So I’ll admit I’m not the best with the therapeutic communication business. I’m more of the type of person that would say “oh? You see little green men in the corner? You’re right. And the little green men say it’s time for you to take your pill and go to bed”….
(PS for those of you non-nursing types the ‘therapuetic response’ would be ‘I don’t see the little green men, but I’m sure that’s scary for you’…. and the next time your senile grandma tells you she needs to go home because her father’s worried about her you’ll know that the therapeutic response is ‘it’s 2007 your father died 23 years ago’ –orient to reality– which results in 45minutes of desperate tears of: ‘why didn’t anyone tell me he died’… therapeutic. Right. -But I digress…)
…Last night at the mental institution we had another 4 hours (FOUR HOURS) to sit and practice therapeutic communication with whichever crazies (That’s the PC term 😉 ) were sitting in the TV room. I don’t know about you but I have trouble sitting and talking for 4 hours straight with someone I like, let alone someone I don’t know. Turns out I would get to practice my therapeutic communication afterall. I’m sitting next to a fellow nursing student, my age, female, and we start chit chatting (she’s not so into the mental health rotation either) and she says “So remember how sick I was last week?”
(…and here’s where I need to interject that no student nurse will ever willingly miss clinical for illness. You have to pay a fine, and make up the hours, and risk failing out of the program… I’ve only known one person to miss clinical for being sick and that’s because she was admitted to the hospital. If you recall I even dragged my sorry butt to clinical 3 days post-op while I was still bleeding from the ass…)
I said I did and then she proceeded to tell me “I found out why. I was 6 weeks pregnant and just found out last week” I attempted to hide my surprise because I was still a little unclear “you are?!” “I was” “wait, you are?” (you may be able to see where this is going faster than I did because my brain just does not function rapidly these days) “I was 6 weeks pregnant, I got an abortion yesterday”. I’ll be honest and say that I’ve never actually known anyone first hand who got an abortion and didn’t really know how to react. While I don’t think I’d make the same decision even in the same circumstances I’ve long maintained I don’t think that’s something you can know what you would do until you’re in the situation and godforbid you ever have to think about something like that.

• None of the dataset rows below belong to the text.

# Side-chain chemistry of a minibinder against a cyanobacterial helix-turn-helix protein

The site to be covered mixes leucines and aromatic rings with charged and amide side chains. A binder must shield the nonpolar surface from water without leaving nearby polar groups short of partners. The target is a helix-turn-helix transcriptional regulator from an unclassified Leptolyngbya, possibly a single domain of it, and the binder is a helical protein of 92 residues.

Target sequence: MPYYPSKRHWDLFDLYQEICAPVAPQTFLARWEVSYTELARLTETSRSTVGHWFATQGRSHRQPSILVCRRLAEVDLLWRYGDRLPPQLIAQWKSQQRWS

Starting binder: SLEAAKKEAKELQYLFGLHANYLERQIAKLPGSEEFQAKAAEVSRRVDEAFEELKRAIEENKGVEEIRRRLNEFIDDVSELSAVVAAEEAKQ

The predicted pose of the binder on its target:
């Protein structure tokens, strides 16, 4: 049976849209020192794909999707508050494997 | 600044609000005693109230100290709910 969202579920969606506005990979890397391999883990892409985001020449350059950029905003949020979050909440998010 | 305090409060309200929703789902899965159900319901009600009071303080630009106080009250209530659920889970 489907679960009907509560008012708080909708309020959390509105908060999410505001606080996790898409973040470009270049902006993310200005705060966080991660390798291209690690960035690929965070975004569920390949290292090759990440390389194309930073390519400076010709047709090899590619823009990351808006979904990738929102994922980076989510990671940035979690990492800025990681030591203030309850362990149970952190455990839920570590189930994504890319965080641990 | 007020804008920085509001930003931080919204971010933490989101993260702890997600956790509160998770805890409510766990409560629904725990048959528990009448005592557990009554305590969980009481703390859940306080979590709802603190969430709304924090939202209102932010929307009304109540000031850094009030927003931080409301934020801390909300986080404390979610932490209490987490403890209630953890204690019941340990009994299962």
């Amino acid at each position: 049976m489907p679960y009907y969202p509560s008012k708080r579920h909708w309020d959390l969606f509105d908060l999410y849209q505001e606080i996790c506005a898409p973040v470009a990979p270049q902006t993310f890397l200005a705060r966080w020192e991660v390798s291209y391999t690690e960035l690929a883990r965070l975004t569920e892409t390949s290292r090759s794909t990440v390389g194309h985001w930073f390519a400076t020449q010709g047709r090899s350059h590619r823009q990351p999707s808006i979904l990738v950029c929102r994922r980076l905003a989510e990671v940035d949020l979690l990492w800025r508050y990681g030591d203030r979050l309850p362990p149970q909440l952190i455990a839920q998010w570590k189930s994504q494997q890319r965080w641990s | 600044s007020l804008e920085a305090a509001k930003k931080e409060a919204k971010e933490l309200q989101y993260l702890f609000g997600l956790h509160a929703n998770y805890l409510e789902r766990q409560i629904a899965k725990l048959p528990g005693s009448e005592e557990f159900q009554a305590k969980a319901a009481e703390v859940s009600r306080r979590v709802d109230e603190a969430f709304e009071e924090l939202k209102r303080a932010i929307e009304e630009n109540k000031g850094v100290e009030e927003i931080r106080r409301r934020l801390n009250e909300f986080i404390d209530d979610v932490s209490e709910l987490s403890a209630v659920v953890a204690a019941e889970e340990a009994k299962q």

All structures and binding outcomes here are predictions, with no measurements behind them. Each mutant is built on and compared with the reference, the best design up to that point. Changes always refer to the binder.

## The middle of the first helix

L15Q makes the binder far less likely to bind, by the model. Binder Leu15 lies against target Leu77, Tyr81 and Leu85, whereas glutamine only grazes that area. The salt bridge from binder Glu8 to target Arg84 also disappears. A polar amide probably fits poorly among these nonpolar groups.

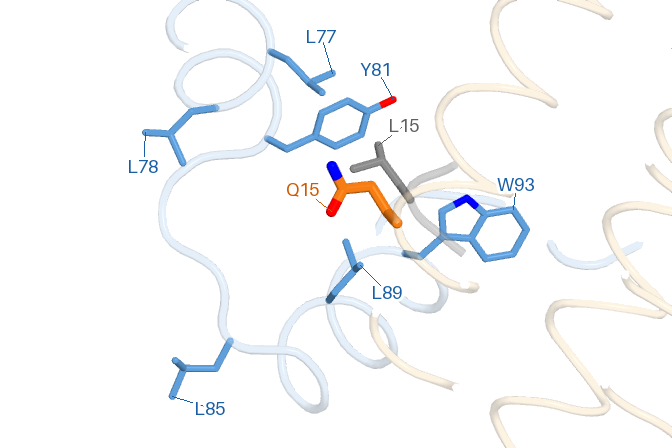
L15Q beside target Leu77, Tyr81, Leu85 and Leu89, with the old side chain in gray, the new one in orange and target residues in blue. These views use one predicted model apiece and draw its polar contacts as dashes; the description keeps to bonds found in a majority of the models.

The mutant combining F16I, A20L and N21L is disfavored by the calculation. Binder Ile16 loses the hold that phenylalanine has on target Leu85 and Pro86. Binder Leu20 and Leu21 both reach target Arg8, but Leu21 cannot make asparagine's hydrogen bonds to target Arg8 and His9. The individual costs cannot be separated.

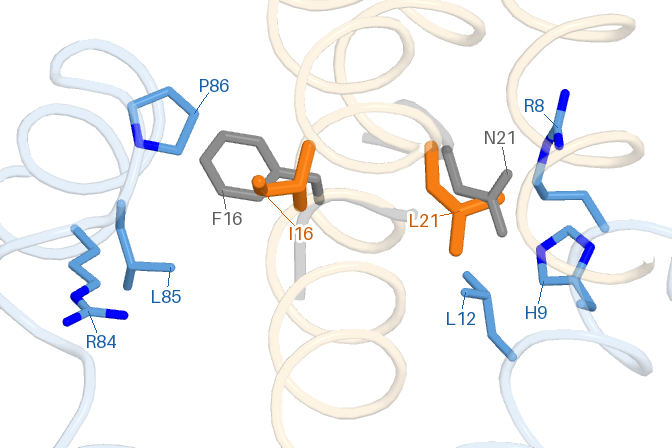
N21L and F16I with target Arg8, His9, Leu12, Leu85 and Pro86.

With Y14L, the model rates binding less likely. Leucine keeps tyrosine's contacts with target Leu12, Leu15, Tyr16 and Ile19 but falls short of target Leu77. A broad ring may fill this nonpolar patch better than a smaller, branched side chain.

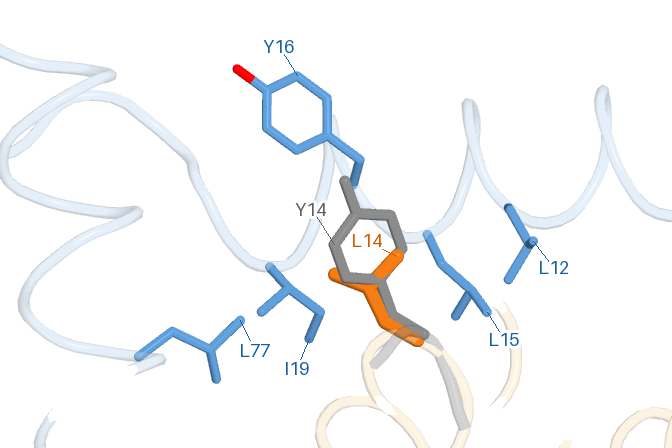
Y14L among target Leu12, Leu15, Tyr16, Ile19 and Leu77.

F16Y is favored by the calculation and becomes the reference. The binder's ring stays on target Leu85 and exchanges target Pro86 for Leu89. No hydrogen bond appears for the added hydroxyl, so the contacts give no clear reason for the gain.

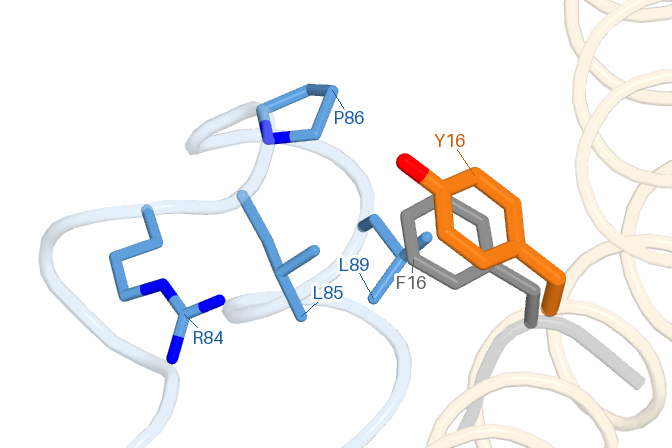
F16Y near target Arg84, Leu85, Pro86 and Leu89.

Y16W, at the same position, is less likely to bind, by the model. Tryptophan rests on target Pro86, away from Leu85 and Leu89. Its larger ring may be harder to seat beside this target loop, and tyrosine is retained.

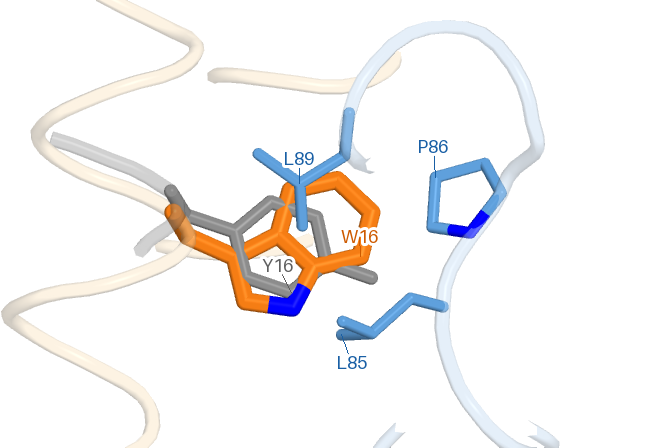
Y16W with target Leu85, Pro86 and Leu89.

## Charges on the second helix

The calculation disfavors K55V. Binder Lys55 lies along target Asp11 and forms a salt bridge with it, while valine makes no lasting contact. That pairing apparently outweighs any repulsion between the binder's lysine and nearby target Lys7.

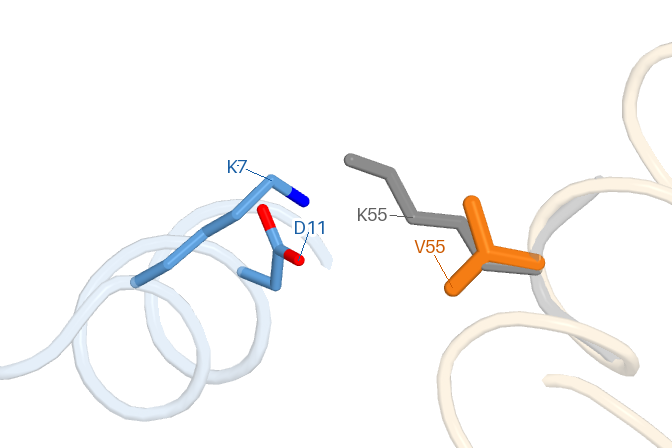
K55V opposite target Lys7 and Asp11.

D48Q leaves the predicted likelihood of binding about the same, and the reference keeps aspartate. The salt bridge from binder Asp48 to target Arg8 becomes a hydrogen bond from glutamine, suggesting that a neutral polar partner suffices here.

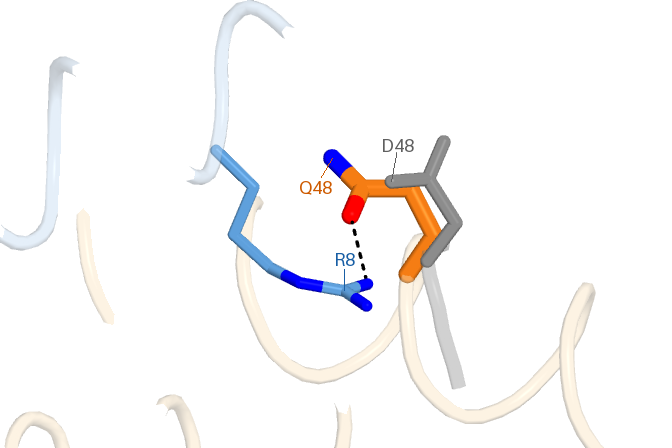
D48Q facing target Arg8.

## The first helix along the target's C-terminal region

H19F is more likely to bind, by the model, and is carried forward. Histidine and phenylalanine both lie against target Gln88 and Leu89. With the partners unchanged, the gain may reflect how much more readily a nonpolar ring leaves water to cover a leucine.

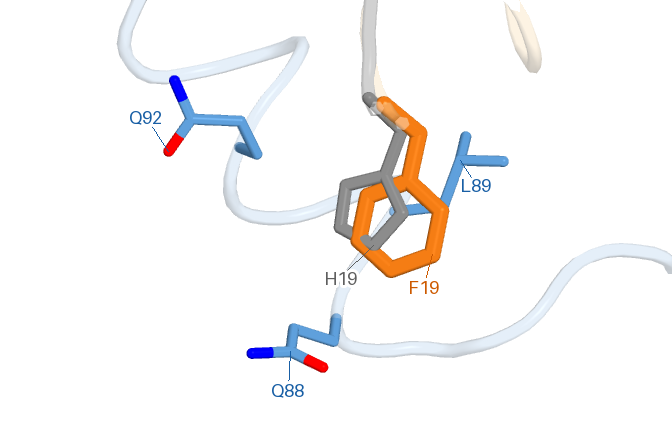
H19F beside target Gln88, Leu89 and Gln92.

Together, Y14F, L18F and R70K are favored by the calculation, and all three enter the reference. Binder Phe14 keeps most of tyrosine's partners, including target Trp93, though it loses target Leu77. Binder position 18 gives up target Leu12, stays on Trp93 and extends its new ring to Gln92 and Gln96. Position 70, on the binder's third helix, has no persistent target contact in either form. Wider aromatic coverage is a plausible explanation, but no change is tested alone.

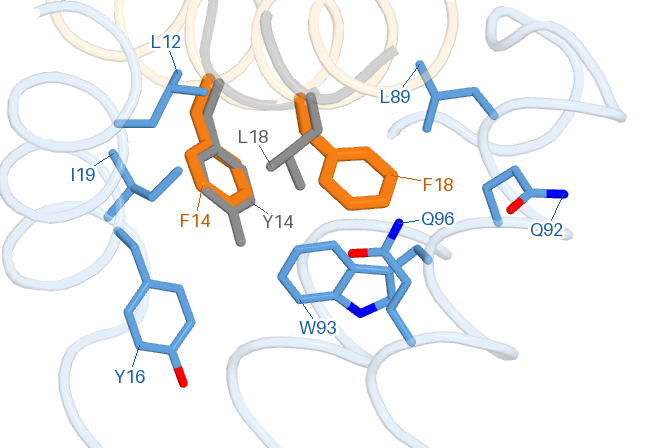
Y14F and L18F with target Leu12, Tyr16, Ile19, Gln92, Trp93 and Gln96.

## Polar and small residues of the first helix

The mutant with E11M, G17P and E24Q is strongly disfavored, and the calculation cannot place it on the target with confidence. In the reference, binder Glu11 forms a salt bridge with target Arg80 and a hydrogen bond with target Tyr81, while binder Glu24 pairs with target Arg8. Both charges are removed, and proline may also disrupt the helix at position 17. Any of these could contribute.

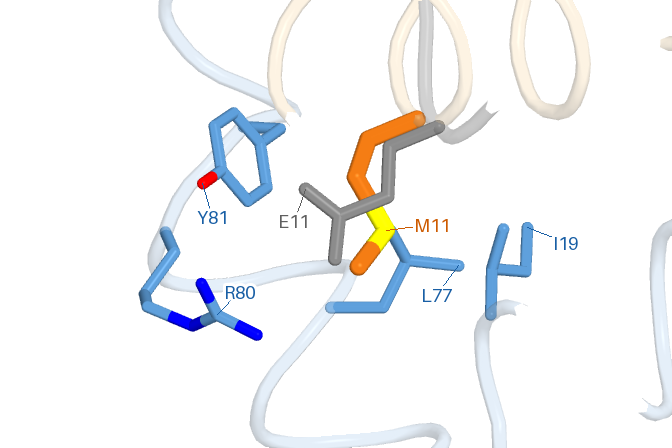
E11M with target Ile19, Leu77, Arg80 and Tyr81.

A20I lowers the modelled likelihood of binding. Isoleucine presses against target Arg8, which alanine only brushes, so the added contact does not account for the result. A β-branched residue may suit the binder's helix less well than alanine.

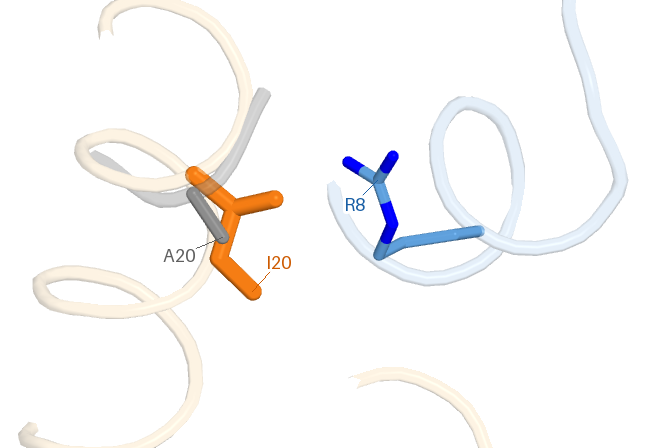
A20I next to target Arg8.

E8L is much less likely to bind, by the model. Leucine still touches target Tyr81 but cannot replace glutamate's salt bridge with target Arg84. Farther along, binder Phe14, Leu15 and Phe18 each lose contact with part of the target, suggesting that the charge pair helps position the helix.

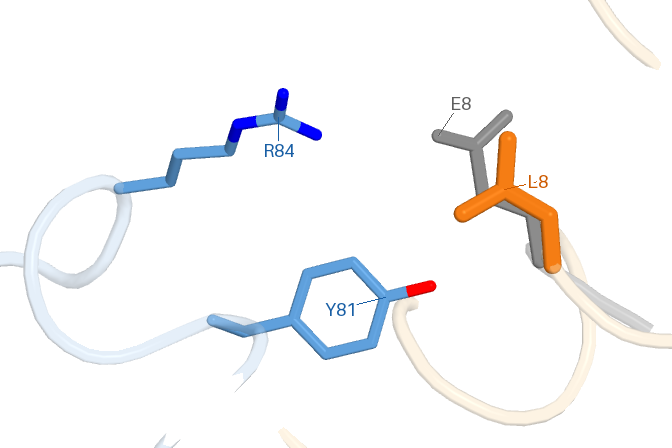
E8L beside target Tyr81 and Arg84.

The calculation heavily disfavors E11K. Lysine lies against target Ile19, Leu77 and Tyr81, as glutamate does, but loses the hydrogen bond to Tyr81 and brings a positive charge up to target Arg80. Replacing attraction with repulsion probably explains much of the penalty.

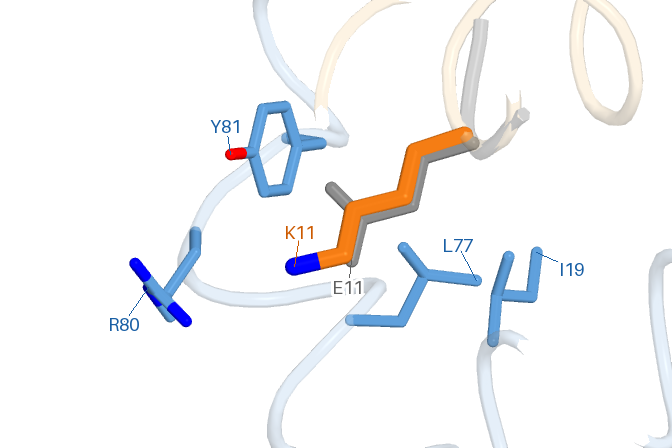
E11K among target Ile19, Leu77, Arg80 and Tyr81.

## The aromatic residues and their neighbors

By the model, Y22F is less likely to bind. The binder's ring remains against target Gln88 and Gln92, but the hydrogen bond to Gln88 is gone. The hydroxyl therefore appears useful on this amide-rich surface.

We ended up talking about it for quite a while and she told me she was horrified when she found out and there was no question in her decision. She told another girl in our group last week when she found out and told the girl she wasn’t going to keep it. The girl told her “well if you’re not going to keep it just don’t even tell anyone” I said “that was probably very good advice because that’s something people feel very opinionated about in this country” (the girl I’m speaking with who got the abortion is from Africa) She talked about it with her boyfriend (of 3 years) and told him this was what she wanted. Her boyfriend has a job in Chicago and she didn’t want to go through a pregnancy/baby without him here. She told me she was not emotionally, mentally, or financially ready for this. Her due date could have delayed her graduating till the following year and that’s just not an option.
So we talked about everything from how she was feeling to her thinking about getting an IUD so she would not have to worry about this happening again. Even by the time I got home late that night I was still in disbelief: “Wow, I can’t believe she actually told me all of this” because when it comes right down to it, I still barely know her. I hope it helped her to be able to talk about it with someone, and to let someone know how much she was hurting that night.
I told Hubbin when I got home and honestly didn’t know how he would react. I wonder sometimes how I would feel and how he would react if I ended up pregnant before I finished school. Obviously we’d end up with a baby, but still, I wonder what emotions would be most prominent at first. –Although I know his mother would be excited enough for all of us– I think I’d be scared, I’m pretty sure I’d cry. (Even though I still sometimes wish on my way to clinical at night we could go back to the post-partum unit and I could bathe the babies and long to take one home again) I feel so overwhelmed with everything that’s going on in my life already that it was still possible for me to be sympathetic with her decision even though I sometimes get caught up in the emotions of wanting my own baby right this minute.